In 1907, there were fears that Wilhelmina was going to abdicate in favor of her Saxe-Weimar cousins, as a clause in a recent legislative bill submitted to the Dutch parliament called for the exclusion from the succession of children born after the abdication of a sovereign. Such fears were misplaced however, as Wilhelmina later elaborated that she had no wish of abdicating, and that the legislation was directed at the widowed and childless Grand Duke of Saxe-Weimar-Eisenach, who, though well known to be considering giving up his claim to the throne, was considering marrying again; there would have been considerable confusion as a result were he to give up the succession claim in favor of his aunt Marie, only to later pass his claim onto any children he might have.

In 1909, the country's hopes were finally realized. After suffering numerous miscarriages, an heir, Crown Princess Juliana was finally born to Queen Wilhelmina, thus securing the Dutch succession for another generation.

==Marriage==
On 19 May 1920, Heinrich married Princess Marie Adelheid of Lippe, daughter of Prince Rudolf of Lippe (1856-1931) and his wife, Princess Luise von Ardeck (1868-1959). She was coincidentally a cousin of Prince Bernhard of Lippe-Biesterfeld, husband of Princess Juliana. He was seventeen years older, and they were divorced the following year, on 18 February 1921. Two months later on 12 April 1921 at Bremen, Marie Adelheid subsequently remarried to Heinrich's youngest brother Prince Heinrich XXXV Reuss of Köstritz (1887-1936), producing one son before their divorce in 1923 (Heinrich XXXV had to divorce his wife of ten years Princess Marie of Saxe-Altenburg (1888-1947) for his marriage to Marie Adelheid to occur). Marie Adelheid would become a prominent Nazi socialite in later years, serving as an aide to Richard Walther Darré.

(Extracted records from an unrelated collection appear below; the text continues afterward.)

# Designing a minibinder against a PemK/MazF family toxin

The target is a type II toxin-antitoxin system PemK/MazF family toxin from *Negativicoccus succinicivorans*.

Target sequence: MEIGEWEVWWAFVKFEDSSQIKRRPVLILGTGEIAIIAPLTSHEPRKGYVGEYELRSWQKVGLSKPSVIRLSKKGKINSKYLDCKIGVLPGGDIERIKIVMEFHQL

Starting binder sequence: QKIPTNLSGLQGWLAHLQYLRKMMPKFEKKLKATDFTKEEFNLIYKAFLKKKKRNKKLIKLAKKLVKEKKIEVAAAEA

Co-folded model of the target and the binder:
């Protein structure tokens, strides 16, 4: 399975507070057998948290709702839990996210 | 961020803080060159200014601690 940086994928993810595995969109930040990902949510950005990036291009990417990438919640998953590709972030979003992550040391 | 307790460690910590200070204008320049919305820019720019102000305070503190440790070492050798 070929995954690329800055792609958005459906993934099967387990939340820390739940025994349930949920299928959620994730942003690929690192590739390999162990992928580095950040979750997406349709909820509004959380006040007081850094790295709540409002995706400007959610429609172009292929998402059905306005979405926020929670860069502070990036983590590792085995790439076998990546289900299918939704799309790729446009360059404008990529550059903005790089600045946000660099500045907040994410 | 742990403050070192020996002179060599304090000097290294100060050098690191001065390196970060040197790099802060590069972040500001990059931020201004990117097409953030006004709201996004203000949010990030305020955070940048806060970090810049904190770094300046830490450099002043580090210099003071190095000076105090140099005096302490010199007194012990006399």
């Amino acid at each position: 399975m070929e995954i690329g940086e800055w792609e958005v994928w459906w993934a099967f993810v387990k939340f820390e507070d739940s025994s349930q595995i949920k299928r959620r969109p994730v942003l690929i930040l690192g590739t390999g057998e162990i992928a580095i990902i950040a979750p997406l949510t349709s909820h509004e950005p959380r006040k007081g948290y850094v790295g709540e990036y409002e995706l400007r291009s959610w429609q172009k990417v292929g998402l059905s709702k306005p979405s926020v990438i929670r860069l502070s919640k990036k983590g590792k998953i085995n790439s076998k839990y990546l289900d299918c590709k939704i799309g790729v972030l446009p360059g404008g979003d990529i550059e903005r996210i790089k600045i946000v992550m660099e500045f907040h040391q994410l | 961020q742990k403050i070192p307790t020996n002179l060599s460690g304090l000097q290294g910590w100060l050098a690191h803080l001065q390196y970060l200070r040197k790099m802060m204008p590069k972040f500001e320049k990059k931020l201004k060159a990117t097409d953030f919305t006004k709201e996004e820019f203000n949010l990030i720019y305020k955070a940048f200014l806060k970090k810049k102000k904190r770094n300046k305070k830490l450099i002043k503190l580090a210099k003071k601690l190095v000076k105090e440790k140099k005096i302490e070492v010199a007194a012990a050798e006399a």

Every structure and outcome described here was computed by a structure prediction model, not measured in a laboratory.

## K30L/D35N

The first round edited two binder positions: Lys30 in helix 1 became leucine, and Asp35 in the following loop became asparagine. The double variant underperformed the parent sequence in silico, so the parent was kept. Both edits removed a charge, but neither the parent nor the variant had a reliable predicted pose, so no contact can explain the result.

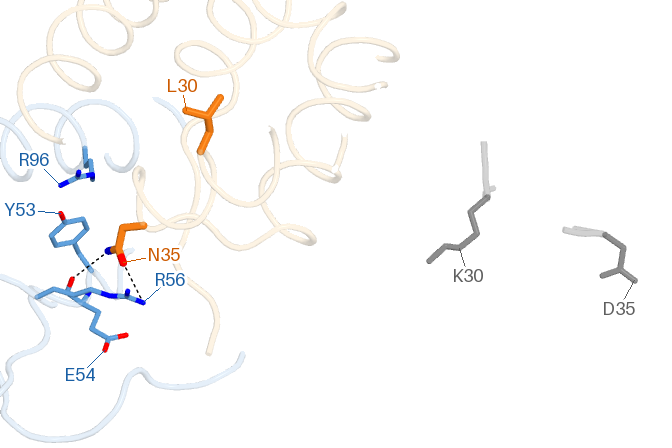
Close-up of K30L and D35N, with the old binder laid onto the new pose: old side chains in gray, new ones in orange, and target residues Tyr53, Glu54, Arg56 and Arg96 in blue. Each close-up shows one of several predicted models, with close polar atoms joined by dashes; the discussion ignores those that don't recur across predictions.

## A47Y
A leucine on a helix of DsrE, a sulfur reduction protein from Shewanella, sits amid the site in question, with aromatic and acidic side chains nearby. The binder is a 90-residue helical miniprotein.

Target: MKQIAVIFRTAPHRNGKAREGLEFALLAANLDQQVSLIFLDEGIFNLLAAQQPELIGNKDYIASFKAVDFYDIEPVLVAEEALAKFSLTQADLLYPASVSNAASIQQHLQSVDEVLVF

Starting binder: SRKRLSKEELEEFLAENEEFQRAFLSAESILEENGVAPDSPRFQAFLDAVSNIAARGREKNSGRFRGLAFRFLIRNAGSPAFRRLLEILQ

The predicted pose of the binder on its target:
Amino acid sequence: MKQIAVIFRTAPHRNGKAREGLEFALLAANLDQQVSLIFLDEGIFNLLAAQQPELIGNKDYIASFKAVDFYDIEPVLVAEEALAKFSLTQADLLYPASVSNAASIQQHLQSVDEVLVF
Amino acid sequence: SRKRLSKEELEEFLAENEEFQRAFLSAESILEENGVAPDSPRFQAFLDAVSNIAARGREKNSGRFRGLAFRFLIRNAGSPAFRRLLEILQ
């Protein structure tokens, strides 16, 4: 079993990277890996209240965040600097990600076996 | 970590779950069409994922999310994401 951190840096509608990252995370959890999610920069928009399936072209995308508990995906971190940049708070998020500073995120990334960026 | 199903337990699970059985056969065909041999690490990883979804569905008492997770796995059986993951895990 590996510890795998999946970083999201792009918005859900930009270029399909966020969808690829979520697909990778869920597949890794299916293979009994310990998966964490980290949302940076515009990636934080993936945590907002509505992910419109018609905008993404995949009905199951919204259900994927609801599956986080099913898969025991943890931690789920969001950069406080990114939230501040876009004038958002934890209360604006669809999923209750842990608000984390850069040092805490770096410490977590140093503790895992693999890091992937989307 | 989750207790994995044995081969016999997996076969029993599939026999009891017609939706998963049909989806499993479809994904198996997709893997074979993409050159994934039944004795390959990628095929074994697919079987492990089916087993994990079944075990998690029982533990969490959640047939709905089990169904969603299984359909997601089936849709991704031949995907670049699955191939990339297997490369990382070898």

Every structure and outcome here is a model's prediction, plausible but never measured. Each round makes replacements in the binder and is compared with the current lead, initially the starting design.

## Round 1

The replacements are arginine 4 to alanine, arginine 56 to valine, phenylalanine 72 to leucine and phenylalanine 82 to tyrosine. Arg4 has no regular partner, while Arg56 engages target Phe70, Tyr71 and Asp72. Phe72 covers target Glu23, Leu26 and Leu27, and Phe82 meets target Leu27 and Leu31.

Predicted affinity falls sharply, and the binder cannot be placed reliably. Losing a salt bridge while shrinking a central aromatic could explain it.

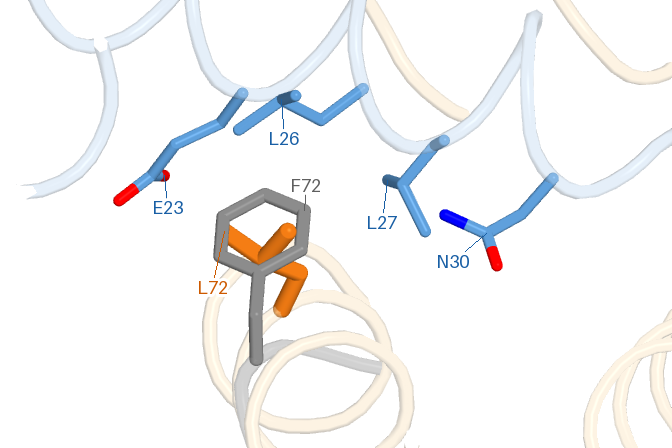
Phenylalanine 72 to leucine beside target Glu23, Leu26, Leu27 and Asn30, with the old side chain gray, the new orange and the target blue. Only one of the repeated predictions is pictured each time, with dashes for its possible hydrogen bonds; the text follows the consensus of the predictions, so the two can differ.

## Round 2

Her choice of third husband, commoner Friedrich Kurt Hanno Konopath (1882-1962), was in reaction to her first two unhappy marriages, and would reflect her changing views of a new nobility dictated not only by blood, but also support of certain ideals.

Prince Heinrich XXXII never remarried, and died childless on 6 May 1935, aged 57, at Bad Tölz, Germany.